C’est aussi un pouvoir d’intercession : il y a toujours une grâce
attaché au mystère contemplé. Je contemple
Jésus qui guérit, et je demande par l’intercession de ce
mystère la guérison de telle personne ou ma propre
guérison.
Quelle est la meilleure manière de contempler et de faire
l’expérience des mystères du Christ ?
C’est avec l’attitude spirituelle et l’intercession de la Vierge Marie
surtout en priant et contemplant avec elle les différents
mystères du Christ par exemple en priant le saint Rosaire.

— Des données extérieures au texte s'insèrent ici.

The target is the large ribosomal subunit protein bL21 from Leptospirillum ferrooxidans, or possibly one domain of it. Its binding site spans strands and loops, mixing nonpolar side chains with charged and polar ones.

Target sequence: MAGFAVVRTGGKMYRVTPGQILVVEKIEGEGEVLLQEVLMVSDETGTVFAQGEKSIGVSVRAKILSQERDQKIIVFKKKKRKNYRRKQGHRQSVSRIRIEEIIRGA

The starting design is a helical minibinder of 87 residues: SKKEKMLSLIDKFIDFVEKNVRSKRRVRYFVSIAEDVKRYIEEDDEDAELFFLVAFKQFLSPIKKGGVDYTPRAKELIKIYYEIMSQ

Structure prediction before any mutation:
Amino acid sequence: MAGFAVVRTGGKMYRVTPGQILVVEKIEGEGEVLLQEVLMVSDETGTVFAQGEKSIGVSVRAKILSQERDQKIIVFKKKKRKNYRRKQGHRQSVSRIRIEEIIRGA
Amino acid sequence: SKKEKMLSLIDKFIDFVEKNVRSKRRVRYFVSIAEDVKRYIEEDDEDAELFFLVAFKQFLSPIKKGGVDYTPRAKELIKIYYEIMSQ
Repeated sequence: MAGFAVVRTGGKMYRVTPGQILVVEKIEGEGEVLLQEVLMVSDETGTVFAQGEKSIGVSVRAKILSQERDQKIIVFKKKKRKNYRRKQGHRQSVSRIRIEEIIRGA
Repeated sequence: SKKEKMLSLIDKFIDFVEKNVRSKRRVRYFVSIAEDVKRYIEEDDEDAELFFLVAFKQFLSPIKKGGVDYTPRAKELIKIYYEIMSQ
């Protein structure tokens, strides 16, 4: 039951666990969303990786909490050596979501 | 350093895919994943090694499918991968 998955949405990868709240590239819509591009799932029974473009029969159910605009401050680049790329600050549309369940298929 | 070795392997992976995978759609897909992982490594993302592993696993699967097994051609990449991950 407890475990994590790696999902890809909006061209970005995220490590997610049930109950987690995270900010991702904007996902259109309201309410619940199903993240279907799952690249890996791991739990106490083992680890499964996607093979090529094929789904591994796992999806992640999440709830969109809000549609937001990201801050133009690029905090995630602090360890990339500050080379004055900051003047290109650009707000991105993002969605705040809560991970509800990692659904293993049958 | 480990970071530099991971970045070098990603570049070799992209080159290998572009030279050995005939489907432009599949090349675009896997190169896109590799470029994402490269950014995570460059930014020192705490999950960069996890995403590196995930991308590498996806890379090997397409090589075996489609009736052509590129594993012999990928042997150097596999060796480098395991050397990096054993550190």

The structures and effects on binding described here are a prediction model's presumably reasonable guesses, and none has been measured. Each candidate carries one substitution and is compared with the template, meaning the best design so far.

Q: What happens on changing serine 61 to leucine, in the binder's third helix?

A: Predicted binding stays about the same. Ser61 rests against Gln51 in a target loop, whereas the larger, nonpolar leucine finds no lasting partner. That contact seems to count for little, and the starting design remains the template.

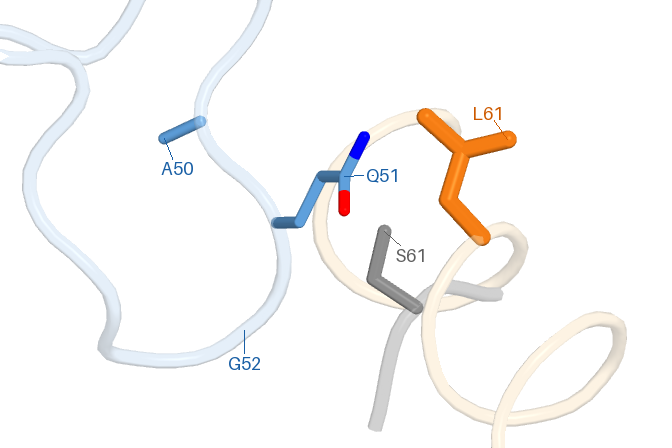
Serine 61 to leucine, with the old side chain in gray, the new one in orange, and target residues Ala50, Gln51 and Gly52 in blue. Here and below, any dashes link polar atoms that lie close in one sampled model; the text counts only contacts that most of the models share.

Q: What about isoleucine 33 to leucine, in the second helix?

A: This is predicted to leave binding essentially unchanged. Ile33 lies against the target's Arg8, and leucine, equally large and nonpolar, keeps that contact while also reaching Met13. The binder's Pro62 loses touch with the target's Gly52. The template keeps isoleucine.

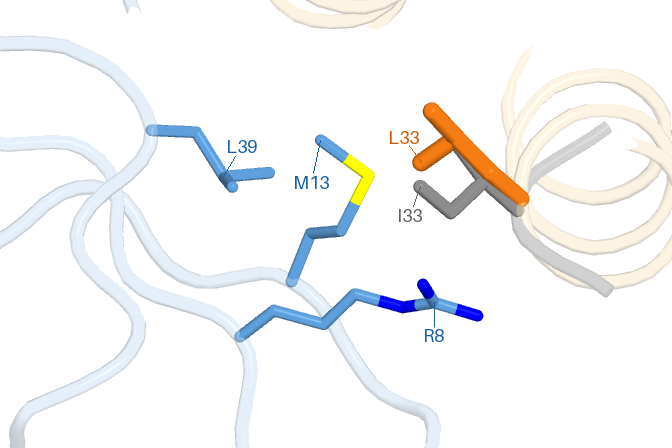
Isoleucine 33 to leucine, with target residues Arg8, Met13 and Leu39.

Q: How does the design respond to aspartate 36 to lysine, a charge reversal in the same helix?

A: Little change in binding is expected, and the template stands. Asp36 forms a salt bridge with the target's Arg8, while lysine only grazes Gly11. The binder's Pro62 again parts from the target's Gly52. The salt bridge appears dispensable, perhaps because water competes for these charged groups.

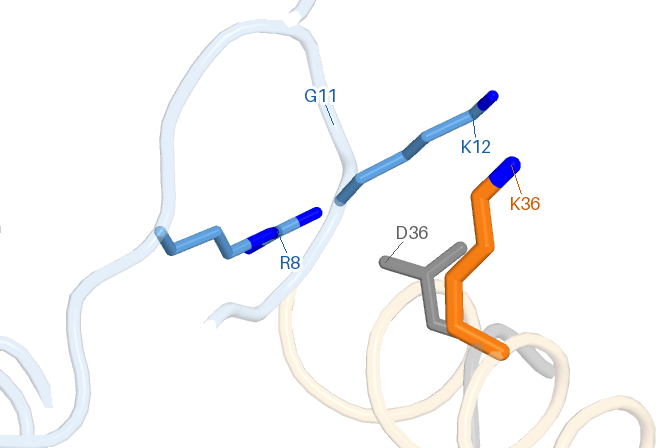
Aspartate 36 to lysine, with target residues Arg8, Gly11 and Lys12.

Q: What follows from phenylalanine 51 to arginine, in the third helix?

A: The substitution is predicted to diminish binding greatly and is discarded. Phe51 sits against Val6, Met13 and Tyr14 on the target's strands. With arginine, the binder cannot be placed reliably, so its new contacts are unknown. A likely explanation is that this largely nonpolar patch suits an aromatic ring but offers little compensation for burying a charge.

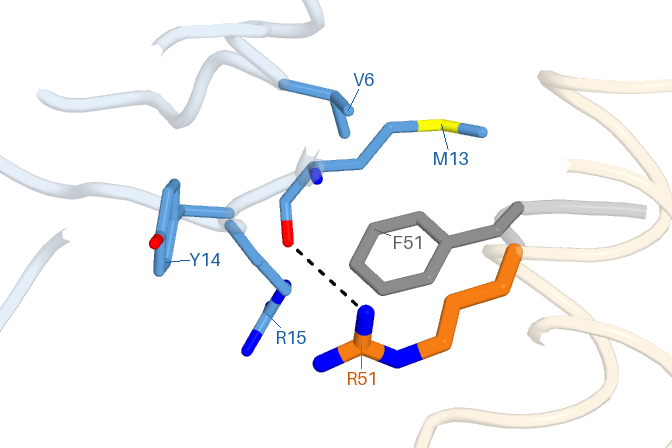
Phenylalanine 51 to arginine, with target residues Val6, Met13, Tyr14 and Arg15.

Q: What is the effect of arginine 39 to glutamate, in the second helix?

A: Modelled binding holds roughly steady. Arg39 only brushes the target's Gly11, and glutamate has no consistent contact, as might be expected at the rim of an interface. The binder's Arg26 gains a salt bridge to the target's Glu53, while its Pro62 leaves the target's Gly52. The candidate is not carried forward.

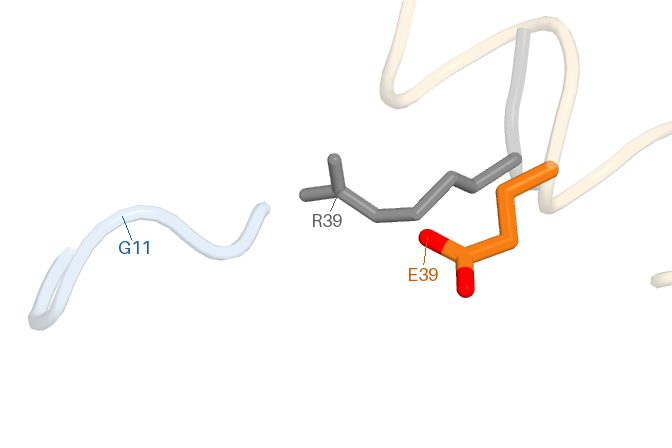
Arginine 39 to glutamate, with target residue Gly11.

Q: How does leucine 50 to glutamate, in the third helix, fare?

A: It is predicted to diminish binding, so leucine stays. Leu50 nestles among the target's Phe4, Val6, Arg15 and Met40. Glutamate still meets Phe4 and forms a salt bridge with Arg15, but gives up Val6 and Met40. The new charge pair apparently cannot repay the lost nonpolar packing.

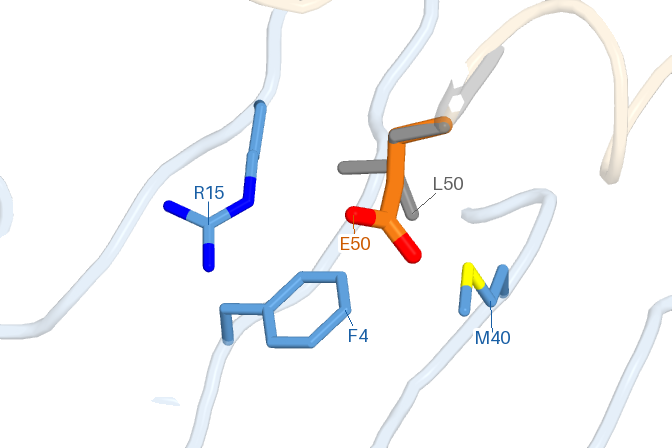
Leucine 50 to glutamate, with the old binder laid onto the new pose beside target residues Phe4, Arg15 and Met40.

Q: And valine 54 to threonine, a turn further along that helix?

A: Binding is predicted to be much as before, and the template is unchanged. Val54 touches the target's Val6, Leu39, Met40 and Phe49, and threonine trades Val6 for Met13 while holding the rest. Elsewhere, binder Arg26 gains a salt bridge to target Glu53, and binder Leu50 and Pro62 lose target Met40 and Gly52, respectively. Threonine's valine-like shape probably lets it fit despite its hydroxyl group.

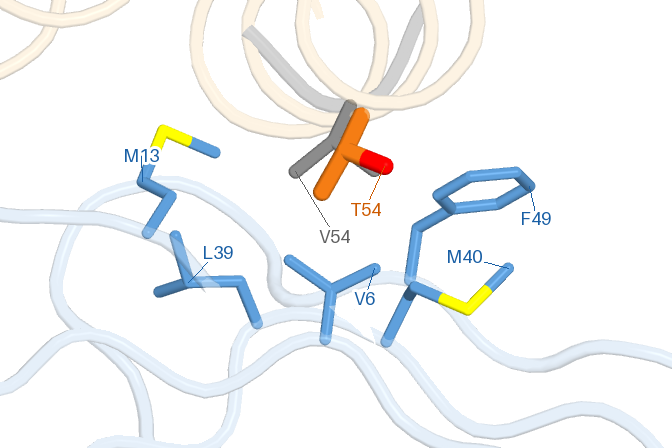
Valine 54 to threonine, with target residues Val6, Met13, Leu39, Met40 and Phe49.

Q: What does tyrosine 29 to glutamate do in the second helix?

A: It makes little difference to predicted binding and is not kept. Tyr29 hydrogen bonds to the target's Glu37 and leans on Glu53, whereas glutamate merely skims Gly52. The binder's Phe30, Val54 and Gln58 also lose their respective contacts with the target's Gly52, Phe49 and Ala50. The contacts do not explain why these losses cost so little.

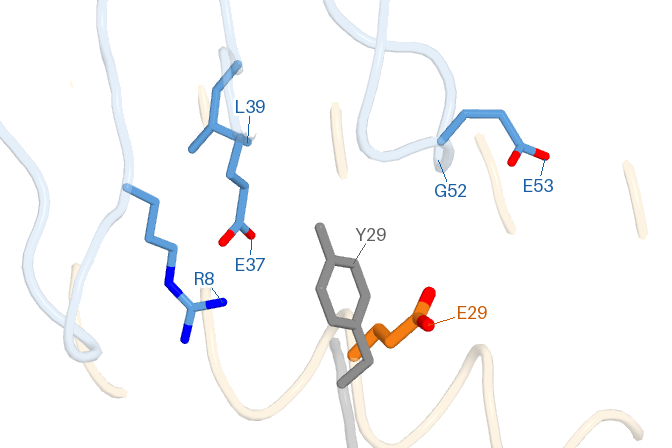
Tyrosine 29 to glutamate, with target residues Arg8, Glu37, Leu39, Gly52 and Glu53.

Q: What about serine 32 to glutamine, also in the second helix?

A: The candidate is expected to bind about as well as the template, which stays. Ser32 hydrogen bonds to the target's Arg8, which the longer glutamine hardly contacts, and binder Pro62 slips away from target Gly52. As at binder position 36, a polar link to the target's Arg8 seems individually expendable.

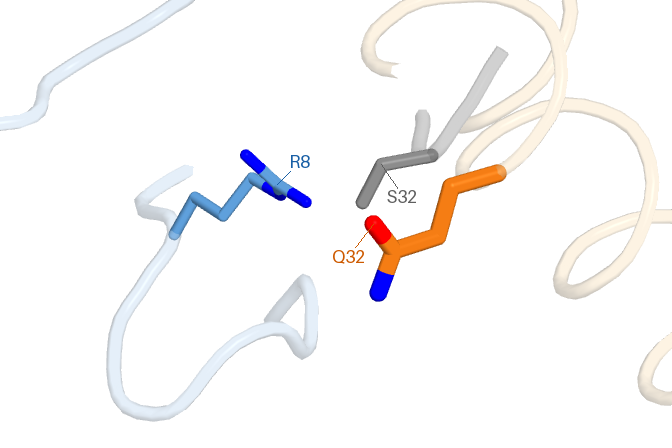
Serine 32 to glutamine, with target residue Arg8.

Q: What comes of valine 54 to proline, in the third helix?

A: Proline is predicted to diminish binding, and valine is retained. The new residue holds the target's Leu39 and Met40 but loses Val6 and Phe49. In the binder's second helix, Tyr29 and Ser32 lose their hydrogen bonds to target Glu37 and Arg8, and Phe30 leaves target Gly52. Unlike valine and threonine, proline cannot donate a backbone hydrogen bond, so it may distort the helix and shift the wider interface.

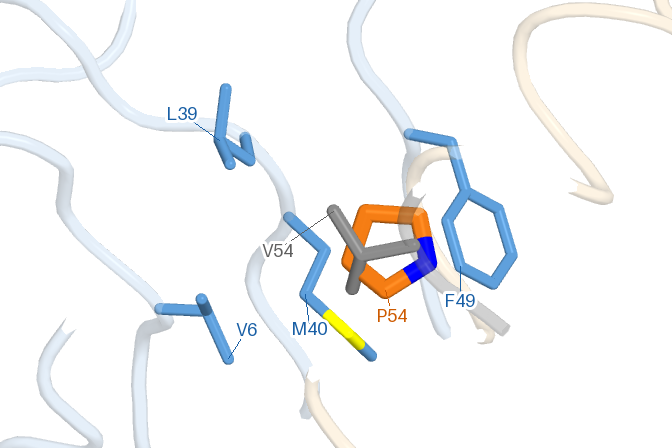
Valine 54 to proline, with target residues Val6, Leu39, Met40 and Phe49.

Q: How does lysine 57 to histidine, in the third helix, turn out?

Comme le chantait Montfort dans l’ un de ses nombreux cantiques.
« O Jésus vivant en Marie,
Venez vivre et régner en nous
Faites-nous part de vos mystères
Pour vous imiter ici-bas.
Communiquez-nous vos lumières
Pour nous conduire en tous nos pas. » ( Cant. 111)
Que les grâces de la contemplation du mystère du Christ
dans sa vie ordinaire de tous les jours, le matin, en prière, le
jour, en proclamant le Royaume de Dieu, et le soir, guérissant
les malades, descendent dans nos âmes et les sanctifient.. Nous
vous demandons ces grâces , Seigneur Jésus, par une double
intercession, l’intercession du mystère contemplé et
l’intercession maternelle de la Reine-des-Cœurs . Amen.
Claude Sigouin, s.m.m. , le 8 février 2009.